» DATA SUPPLIED
+++

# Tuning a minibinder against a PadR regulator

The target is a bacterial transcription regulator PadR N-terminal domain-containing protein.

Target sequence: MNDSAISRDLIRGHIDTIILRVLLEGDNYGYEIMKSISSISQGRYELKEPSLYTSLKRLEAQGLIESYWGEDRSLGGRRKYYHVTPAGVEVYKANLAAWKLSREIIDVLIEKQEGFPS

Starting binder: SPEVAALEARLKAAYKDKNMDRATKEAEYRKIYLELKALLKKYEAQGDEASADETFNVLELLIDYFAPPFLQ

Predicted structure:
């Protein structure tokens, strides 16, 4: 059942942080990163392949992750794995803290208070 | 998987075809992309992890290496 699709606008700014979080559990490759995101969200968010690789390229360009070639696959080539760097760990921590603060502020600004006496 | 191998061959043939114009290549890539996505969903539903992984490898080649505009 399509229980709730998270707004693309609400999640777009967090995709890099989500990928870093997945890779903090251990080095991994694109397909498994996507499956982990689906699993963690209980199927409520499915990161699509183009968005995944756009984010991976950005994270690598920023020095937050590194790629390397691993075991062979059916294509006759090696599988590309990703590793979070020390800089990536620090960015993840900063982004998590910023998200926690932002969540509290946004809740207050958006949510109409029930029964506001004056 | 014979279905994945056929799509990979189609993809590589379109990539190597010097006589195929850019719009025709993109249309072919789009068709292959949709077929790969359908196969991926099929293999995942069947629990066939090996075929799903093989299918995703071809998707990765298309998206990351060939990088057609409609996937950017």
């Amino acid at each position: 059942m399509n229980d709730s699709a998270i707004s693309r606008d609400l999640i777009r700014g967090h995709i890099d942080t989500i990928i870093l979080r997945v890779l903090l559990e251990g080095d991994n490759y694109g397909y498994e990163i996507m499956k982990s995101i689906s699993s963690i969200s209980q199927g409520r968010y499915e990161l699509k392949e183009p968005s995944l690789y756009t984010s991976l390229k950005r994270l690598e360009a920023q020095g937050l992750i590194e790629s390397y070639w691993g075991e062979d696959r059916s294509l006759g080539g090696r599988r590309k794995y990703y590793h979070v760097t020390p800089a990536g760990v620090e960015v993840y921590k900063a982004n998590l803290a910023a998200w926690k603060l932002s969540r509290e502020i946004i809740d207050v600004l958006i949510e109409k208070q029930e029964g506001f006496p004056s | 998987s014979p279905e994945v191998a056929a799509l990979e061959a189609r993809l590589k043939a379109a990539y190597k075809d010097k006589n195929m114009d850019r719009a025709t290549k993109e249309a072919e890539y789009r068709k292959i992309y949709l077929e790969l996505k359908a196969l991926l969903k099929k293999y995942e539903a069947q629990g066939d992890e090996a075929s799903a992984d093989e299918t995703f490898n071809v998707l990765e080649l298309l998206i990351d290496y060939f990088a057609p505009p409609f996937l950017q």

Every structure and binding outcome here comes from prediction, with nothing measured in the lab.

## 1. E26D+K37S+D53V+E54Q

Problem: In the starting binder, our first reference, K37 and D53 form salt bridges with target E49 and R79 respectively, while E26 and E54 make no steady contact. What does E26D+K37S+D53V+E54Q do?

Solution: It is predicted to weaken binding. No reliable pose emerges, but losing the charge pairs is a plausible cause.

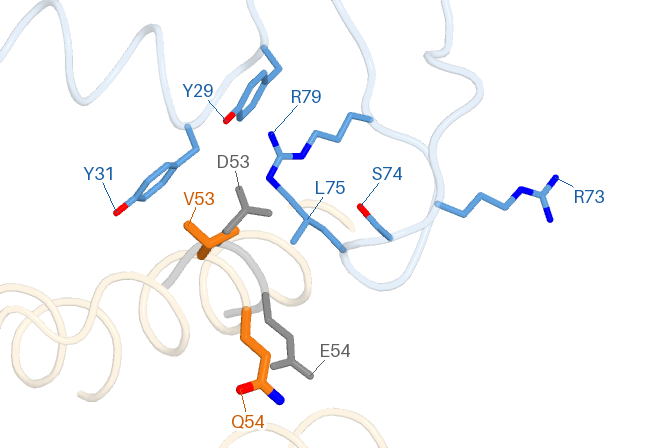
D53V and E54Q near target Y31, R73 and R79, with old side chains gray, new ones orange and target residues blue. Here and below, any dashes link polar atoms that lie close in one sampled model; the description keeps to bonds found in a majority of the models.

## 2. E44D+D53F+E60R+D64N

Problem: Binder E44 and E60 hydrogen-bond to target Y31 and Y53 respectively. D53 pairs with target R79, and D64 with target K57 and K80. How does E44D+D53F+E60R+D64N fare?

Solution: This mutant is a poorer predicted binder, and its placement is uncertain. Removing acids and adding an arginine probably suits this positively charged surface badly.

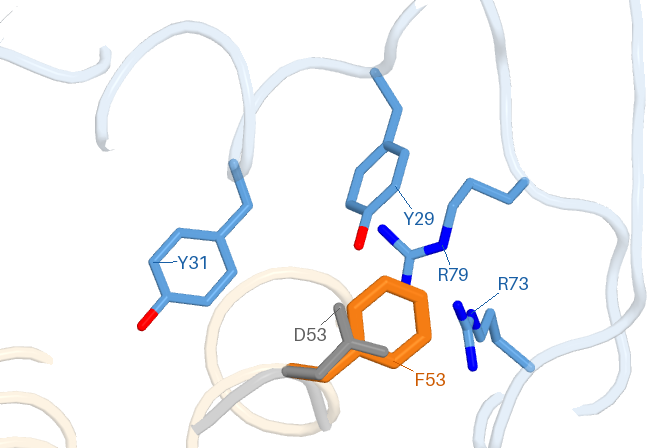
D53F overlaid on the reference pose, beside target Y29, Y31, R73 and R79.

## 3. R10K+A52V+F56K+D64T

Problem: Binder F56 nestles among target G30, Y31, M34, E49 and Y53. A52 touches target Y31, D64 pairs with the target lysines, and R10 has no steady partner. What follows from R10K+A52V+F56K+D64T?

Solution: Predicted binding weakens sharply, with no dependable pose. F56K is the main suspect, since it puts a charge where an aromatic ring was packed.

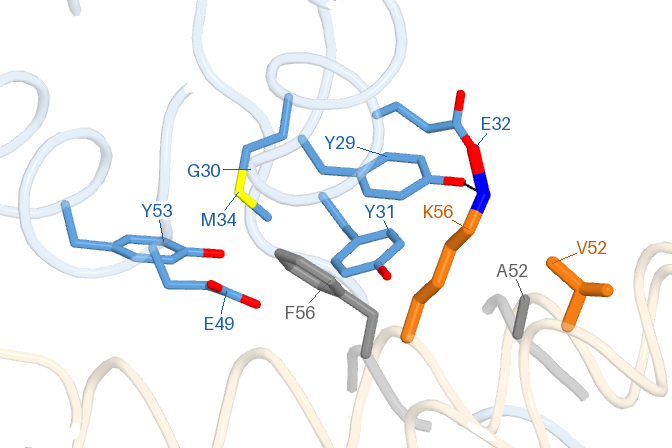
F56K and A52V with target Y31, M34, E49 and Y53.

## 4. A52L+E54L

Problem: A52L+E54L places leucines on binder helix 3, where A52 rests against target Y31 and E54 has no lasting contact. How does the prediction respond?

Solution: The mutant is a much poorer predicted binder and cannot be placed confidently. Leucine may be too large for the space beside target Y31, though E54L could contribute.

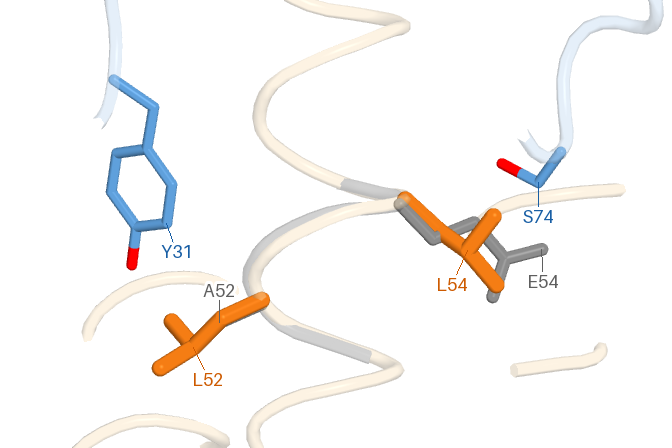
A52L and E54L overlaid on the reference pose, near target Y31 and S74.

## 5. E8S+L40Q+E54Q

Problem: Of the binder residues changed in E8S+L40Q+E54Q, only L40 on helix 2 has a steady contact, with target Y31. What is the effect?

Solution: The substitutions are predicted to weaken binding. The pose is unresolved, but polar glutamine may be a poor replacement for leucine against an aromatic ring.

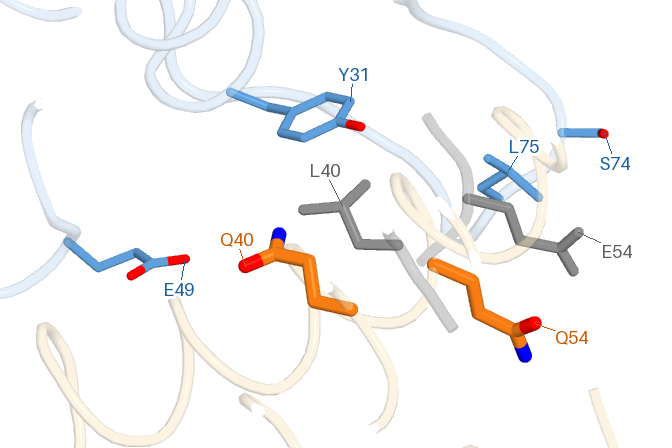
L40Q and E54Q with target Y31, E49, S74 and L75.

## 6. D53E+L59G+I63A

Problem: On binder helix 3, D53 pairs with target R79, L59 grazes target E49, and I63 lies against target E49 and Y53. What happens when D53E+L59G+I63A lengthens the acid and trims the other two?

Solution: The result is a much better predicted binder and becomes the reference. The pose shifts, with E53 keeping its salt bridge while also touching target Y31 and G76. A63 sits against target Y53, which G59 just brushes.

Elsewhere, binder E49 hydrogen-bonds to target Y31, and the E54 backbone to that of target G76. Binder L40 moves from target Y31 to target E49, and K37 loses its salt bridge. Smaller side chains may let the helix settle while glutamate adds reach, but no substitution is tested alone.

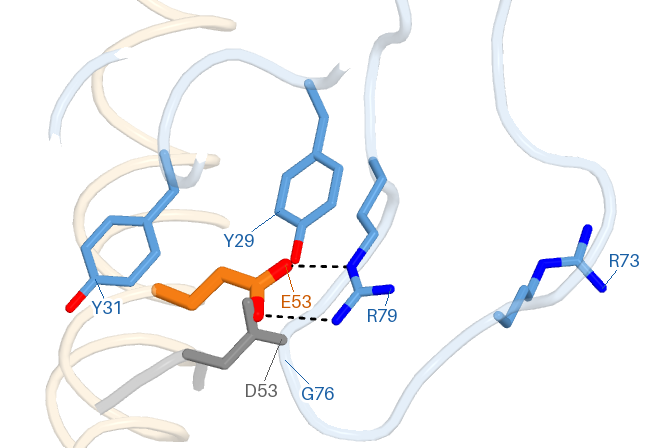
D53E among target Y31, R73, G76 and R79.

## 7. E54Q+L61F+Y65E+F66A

+++

» TASK PROMPT
Output only the lines that run from the line containing "Elsewhere, binder E49" to the last line of the data, exactly as they stand and without pictures.

» SOLUTION TO THIS TASK
Elsewhere, binder E49 hydrogen-bonds to target Y31, and the E54 backbone to that of target G76. Binder L40 moves from target Y31 to target E49, and K37 loses its salt bridge. Smaller side chains may let the helix settle while glutamate adds reach, but no substitution is tested alone.

D53E among target Y31, R73, G76 and R79.

## 7. E54Q+L61F+Y65E+F66A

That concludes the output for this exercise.